2D NUMERICAL MODEL FOR TRANSIENT VAPOROUS CAVITATION

摘要

The features of distributed vaporous cavitation models in transient cavitating flow are investigated. The proposed mathematical models are defined by the mass balance and momentum equations for liquid-vapour mixture. A new conservation form of the continuity equation allows a simple numerical solution without the need of shock equations for condensation. Both 1D and 2D models are considered to quantify the effect of friction in the simulation of experimental data. An axial-symmetric 2D flow is assumed, thus allowing the evaluation of the velocity profile and of the wall shear stress.
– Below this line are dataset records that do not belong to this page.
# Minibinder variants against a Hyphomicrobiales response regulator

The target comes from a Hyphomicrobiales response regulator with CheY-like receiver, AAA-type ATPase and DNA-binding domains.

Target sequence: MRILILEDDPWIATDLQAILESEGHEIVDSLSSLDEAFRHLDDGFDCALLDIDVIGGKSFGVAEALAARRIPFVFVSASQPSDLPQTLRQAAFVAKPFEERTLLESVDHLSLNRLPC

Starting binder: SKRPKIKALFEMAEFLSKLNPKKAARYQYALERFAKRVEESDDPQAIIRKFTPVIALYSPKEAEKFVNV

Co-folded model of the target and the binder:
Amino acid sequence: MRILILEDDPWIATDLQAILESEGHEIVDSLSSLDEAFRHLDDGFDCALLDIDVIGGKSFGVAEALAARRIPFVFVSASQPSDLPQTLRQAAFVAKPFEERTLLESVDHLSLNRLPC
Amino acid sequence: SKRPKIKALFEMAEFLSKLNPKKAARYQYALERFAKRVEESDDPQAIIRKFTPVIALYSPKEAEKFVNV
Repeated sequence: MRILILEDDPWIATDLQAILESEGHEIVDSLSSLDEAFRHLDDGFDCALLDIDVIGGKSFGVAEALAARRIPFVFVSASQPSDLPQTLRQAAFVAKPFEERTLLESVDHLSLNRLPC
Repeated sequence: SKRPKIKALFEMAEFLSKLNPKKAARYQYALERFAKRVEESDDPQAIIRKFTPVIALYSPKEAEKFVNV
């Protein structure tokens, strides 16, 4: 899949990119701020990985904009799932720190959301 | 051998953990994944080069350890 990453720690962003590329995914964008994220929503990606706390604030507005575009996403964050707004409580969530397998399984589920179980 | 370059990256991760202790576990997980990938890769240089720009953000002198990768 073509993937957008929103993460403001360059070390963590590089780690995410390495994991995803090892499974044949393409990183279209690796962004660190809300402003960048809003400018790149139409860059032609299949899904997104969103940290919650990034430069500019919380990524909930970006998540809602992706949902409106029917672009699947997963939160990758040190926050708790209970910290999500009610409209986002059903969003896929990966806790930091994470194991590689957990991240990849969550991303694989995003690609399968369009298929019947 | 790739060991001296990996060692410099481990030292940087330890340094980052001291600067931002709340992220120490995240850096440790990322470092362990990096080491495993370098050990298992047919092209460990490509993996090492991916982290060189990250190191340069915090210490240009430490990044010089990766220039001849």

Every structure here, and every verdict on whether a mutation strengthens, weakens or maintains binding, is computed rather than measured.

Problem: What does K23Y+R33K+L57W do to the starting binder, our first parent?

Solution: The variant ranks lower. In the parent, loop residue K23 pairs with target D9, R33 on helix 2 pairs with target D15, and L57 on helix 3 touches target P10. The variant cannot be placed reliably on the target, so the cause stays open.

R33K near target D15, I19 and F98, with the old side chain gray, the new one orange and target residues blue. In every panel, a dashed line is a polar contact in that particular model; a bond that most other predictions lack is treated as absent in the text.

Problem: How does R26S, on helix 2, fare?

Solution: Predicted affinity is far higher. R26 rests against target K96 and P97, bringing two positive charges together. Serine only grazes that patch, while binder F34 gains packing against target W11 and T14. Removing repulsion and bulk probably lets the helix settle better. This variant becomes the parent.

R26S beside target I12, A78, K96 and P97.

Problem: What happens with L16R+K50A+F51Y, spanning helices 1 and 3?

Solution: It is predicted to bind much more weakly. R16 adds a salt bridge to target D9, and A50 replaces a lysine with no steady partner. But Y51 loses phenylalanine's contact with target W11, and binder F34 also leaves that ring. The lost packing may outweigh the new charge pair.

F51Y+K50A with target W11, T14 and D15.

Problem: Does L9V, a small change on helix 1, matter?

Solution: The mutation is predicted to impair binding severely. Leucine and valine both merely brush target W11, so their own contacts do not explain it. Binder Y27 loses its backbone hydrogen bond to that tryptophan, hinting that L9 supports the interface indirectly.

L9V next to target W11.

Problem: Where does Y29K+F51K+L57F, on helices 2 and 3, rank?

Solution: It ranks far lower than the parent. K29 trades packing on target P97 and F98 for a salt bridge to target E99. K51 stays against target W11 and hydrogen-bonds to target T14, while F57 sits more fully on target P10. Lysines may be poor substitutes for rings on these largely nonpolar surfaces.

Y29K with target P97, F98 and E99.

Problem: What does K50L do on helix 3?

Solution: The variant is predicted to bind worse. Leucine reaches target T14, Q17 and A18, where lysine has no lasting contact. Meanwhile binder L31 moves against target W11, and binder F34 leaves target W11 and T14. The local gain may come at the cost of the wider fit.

The equations are solved by using the MacCormack scheme. The comparison between the results of the numerical runs and the experimental data of pressure head oscillations in transient cavitating flows shows that the models allow a good simulation of measured maximum heads, useful for engineering purpose. As expected, the 1D model does not represent adequately the experimental data, except the first maximum oscillations, whereas the 2D model allows for a better evaluation of observed energy dissipation. In some cases, the 2D model does-not estimate properly the experimental phase and dissipations. This is probably due to the process of dissolved gas release and solution that can explain the reduction of the wave speed, and the energy dissipation not due to friction if a relaxation process is assumed.